Research into detecting influential users on Twitter indicates that, while a large amount of followers seem to be present among influential users, predictions of which particular user will be influential is unreliable [23]. Depending on the social network, how to define influence differs, e.g., influence on Twitter might be defined by retweets or mentions, while, on Digg, votes generated are used to measure influence [1,24,25]. While some initial research has been done using clustering algorithms to identify top users, based on influence features, e.g., likes and replies, evaluation is lacking [26]. Similarly, linear regression has been used to identify influential (categorical) users based on influence features [25].

While some research on identifying influential users use learning based approaches, another popular approach to identifying influential users is the Page Rank algorithm or adaptions of the Page Rank algorithm [27,28,29].

Nancy et al. [30] explore the association rule between a course and gender in the Facebook 100 university dataset. This was performed to discover the influence of gender in studying a specific course. Yu et al. [31] introduce the scheme for association rule learning of personal hobbies in social networks, while Schmitz et al. [32] tackle the problem of mining association rules in folksonomies and try to find out how association rule learning can be applied to analyze and structure folksonomies.

Initial research used association rule learning to identify influential users and predict user participation in online social networks [5]. Association rule learning has been previously used in social network and social media analysis.

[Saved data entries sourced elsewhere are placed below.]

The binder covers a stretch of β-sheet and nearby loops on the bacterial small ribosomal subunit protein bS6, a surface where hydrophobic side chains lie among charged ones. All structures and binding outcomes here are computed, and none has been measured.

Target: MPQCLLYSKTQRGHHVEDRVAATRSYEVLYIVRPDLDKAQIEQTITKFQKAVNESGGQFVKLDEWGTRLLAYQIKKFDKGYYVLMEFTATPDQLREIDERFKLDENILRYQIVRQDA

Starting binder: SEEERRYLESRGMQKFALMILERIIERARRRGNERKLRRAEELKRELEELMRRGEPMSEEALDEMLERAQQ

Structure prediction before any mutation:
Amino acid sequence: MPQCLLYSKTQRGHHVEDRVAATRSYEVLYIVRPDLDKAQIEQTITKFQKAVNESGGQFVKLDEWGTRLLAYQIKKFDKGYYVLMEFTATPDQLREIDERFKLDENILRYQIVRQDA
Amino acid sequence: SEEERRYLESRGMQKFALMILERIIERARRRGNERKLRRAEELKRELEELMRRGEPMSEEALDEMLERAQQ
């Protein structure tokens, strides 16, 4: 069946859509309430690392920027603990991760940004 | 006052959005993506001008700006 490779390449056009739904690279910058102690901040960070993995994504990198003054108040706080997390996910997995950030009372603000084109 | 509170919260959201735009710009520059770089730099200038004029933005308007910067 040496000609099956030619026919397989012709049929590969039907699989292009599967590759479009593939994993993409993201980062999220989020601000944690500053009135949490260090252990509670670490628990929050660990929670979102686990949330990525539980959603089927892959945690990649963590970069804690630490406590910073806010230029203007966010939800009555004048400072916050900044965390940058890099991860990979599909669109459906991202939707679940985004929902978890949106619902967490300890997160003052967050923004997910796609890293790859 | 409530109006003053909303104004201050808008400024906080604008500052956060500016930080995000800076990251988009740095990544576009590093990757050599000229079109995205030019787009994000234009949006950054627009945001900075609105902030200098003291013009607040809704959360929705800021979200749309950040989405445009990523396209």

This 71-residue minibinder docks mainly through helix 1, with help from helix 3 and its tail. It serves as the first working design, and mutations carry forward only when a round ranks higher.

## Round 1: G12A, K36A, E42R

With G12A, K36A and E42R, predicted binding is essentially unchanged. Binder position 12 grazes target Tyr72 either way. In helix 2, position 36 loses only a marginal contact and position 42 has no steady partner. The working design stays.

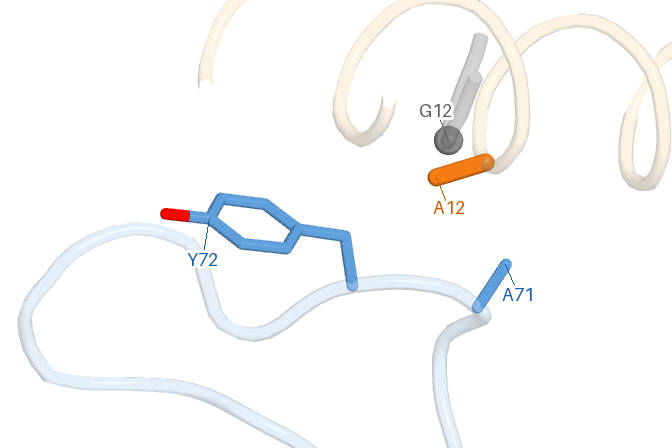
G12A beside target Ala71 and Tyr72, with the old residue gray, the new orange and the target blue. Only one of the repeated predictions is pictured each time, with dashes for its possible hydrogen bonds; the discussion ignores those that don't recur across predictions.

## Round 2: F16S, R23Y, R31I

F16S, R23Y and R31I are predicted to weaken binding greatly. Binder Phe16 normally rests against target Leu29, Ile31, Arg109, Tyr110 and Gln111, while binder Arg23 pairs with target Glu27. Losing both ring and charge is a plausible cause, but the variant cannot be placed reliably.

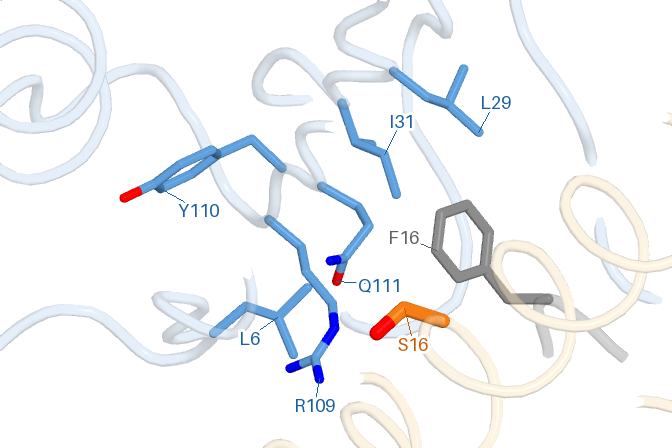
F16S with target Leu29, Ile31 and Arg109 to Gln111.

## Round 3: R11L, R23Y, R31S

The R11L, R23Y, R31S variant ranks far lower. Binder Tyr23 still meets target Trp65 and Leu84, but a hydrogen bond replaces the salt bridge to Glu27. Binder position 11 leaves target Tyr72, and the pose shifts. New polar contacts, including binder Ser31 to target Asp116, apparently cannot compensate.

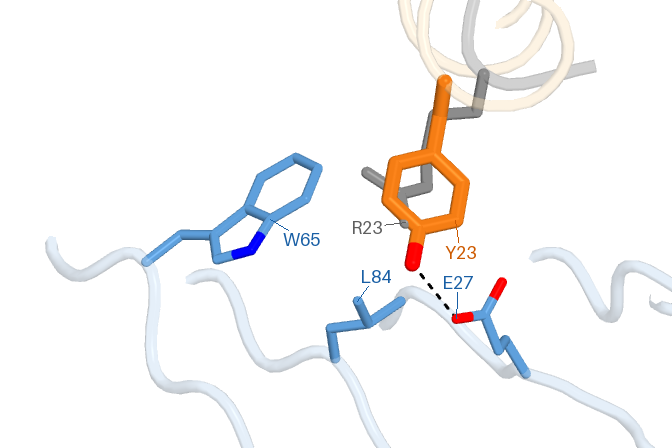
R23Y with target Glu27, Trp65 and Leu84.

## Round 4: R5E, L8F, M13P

While online social network analysis is popular, there is, according to our review, a lack of research on using association rules for predicting user participation in online social media discussions.

3. Association Rule Learning

Association rule learning is a machine learning technique that aims to find out how one item affects another by analyzing how frequently certain items appear together in a specific dataset. This is done by using two criteria, namely, support and confidence. Support indicates the frequency of such items, while confidence indicates how many times those rules in the whole dataset are correct. An example of an association rule is the following: “Ninety-percent of transactions that purchase bread and butter also purchase milk” [33].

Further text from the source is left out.